## What is being asked
No pictures, nothing altered: return the data below.

Records from a data collection:
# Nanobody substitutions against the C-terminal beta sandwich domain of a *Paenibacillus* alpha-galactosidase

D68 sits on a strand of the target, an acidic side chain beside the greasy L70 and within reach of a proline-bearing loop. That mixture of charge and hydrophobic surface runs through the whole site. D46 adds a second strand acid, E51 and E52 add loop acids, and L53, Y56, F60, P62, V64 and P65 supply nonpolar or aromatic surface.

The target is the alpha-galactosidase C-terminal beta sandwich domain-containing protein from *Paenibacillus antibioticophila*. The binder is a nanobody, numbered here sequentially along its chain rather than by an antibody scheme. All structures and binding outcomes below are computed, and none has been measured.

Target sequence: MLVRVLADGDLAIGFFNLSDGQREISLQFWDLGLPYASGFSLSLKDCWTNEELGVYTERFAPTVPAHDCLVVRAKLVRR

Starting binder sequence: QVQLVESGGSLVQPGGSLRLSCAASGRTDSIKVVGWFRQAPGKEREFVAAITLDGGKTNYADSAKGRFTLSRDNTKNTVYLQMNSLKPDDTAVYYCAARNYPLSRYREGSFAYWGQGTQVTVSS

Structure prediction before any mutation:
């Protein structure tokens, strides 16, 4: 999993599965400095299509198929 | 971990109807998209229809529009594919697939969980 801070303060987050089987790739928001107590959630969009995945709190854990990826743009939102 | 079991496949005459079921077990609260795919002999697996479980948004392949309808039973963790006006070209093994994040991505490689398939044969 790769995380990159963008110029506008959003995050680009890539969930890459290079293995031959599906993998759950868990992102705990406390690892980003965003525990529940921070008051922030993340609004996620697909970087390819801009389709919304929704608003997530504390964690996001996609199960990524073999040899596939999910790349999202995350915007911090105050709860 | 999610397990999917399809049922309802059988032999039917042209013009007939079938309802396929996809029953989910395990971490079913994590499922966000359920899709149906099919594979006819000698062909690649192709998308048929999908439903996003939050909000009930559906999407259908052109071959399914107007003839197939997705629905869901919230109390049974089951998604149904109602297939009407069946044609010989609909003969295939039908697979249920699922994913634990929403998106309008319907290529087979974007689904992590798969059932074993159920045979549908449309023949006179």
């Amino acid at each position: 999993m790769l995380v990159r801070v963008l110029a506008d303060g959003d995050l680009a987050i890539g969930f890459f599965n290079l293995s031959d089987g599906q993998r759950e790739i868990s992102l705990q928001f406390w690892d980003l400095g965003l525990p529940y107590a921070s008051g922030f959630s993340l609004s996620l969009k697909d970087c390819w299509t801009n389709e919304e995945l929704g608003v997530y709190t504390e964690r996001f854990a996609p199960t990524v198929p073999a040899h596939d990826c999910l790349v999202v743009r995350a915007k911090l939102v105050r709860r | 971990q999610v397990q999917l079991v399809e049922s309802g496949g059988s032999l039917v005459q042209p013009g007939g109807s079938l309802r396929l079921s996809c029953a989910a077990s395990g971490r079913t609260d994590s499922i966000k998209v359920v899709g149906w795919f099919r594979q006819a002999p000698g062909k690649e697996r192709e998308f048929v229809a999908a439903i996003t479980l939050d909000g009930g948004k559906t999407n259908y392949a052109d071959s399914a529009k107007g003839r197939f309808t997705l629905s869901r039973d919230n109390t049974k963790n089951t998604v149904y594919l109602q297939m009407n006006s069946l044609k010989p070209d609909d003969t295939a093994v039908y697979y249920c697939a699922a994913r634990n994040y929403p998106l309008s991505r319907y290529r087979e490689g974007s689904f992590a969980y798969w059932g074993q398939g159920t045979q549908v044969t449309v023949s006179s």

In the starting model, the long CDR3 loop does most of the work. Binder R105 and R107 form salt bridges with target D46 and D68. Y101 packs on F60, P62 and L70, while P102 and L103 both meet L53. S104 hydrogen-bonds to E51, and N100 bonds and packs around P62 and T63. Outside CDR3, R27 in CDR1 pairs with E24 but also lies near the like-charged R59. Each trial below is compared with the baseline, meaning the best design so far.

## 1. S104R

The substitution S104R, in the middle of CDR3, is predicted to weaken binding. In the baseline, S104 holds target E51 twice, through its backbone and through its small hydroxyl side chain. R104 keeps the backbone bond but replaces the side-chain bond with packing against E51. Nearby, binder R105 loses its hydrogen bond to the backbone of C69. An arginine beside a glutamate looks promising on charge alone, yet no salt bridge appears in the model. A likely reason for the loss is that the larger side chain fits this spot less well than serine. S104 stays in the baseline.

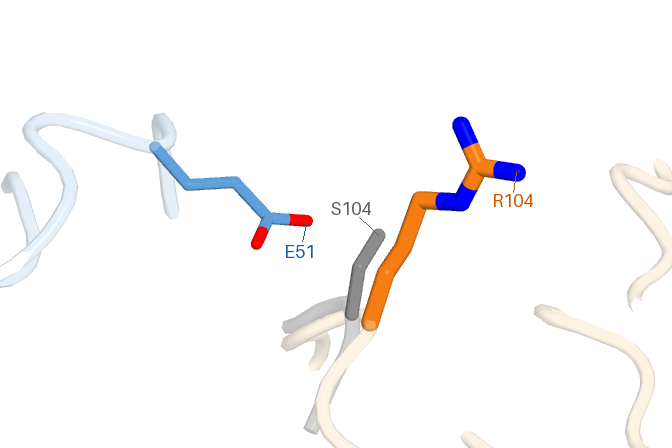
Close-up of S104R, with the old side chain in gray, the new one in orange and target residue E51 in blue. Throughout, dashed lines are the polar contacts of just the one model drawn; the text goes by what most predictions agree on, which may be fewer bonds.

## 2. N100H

## Response to the task
# Nanobody substitutions against the C-terminal beta sandwich domain of a *Paenibacillus* alpha-galactosidase

D68 sits on a strand of the target, an acidic side chain beside the greasy L70 and within reach of a proline-bearing loop. That mixture of charge and hydrophobic surface runs through the whole site. D46 adds a second strand acid, E51 and E52 add loop acids, and L53, Y56, F60, P62, V64 and P65 supply nonpolar or aromatic surface.

The target is the alpha-galactosidase C-terminal beta sandwich domain-containing protein from *Paenibacillus antibioticophila*. The binder is a nanobody, numbered here sequentially along its chain rather than by an antibody scheme. All structures and binding outcomes below are computed, and none has been measured.

Target sequence: MLVRVLADGDLAIGFFNLSDGQREISLQFWDLGLPYASGFSLSLKDCWTNEELGVYTERFAPTVPAHDCLVVRAKLVRR

Starting binder sequence: QVQLVESGGSLVQPGGSLRLSCAASGRTDSIKVVGWFRQAPGKEREFVAAITLDGGKTNYADSAKGRFTLSRDNTKNTVYLQMNSLKPDDTAVYYCAARNYPLSRYREGSFAYWGQGTQVTVSS

Structure prediction before any mutation:
């Protein structure tokens, strides 16, 4: 999993599965400095299509198929 | 971990109807998209229809529009594919697939969980 801070303060987050089987790739928001107590959630969009995945709190854990990826743009939102 | 079991496949005459079921077990609260795919002999697996479980948004392949309808039973963790006006070209093994994040991505490689398939044969 790769995380990159963008110029506008959003995050680009890539969930890459290079293995031959599906993998759950868990992102705990406390690892980003965003525990529940921070008051922030993340609004996620697909970087390819801009389709919304929704608003997530504390964690996001996609199960990524073999040899596939999910790349999202995350915007911090105050709860 | 999610397990999917399809049922309802059988032999039917042209013009007939079938309802396929996809029953989910395990971490079913994590499922966000359920899709149906099919594979006819000698062909690649192709998308048929999908439903996003939050909000009930559906999407259908052109071959399914107007003839197939997705629905869901919230109390049974089951998604149904109602297939009407069946044609010989609909003969295939039908697979249920699922994913634990929403998106309008319907290529087979974007689904992590798969059932074993159920045979549908449309023949006179």
């Amino acid at each position: 999993m790769l995380v990159r801070v963008l110029a506008d303060g959003d995050l680009a987050i890539g969930f890459f599965n290079l293995s031959d089987g599906q993998r759950e790739i868990s992102l705990q928001f406390w690892d980003l400095g965003l525990p529940y107590a921070s008051g922030f959630s993340l609004s996620l969009k697909d970087c390819w299509t801009n389709e919304e995945l929704g608003v997530y709190t504390e964690r996001f854990a996609p199960t990524v198929p073999a040899h596939d990826c999910l790349v999202v743009r995350a915007k911090l939102v105050r709860r | 971990q999610v397990q999917l079991v399809e049922s309802g496949g059988s032999l039917v005459q042209p013009g007939g109807s079938l309802r396929l079921s996809c029953a989910a077990s395990g971490r079913t609260d994590s499922i966000k998209v359920v899709g149906w795919f099919r594979q006819a002999p000698g062909k690649e697996r192709e998308f048929v229809a999908a439903i996003t479980l939050d909000g009930g948004k559906t999407n259908y392949a052109d071959s399914a529009k107007g003839r197939f309808t997705l629905s869901r039973d919230n109390t049974k963790n089951t998604v149904y594919l109602q297939m009407n006006s069946l044609k010989p070209d609909d003969t295939a093994v039908y697979y249920c697939a699922a994913r634990n994040y929403p998106l309008s991505r319907y290529r087979e490689g974007s689904f992590a969980y798969w059932g074993q398939g159920t045979q549908v044969t449309v023949s006179s």

In the starting model, the long CDR3 loop does most of the work. Binder R105 and R107 form salt bridges with target D46 and D68. Y101 packs on F60, P62 and L70, while P102 and L103 both meet L53. S104 hydrogen-bonds to E51, and N100 bonds and packs around P62 and T63. Outside CDR3, R27 in CDR1 pairs with E24 but also lies near the like-charged R59. Each trial below is compared with the baseline, meaning the best design so far.

## 1. S104R

The substitution S104R, in the middle of CDR3, is predicted to weaken binding. In the baseline, S104 holds target E51 twice, through its backbone and through its small hydroxyl side chain. R104 keeps the backbone bond but replaces the side-chain bond with packing against E51. Nearby, binder R105 loses its hydrogen bond to the backbone of C69. An arginine beside a glutamate looks promising on charge alone, yet no salt bridge appears in the model. A likely reason for the loss is that the larger side chain fits this spot less well than serine. S104 stays in the baseline.

Close-up of S104R, with the old side chain in gray, the new one in orange and target residue E51 in blue. Throughout, dashed lines are the polar contacts of just the one model drawn; the text goes by what most predictions agree on, which may be fewer bonds.

## 2. N100H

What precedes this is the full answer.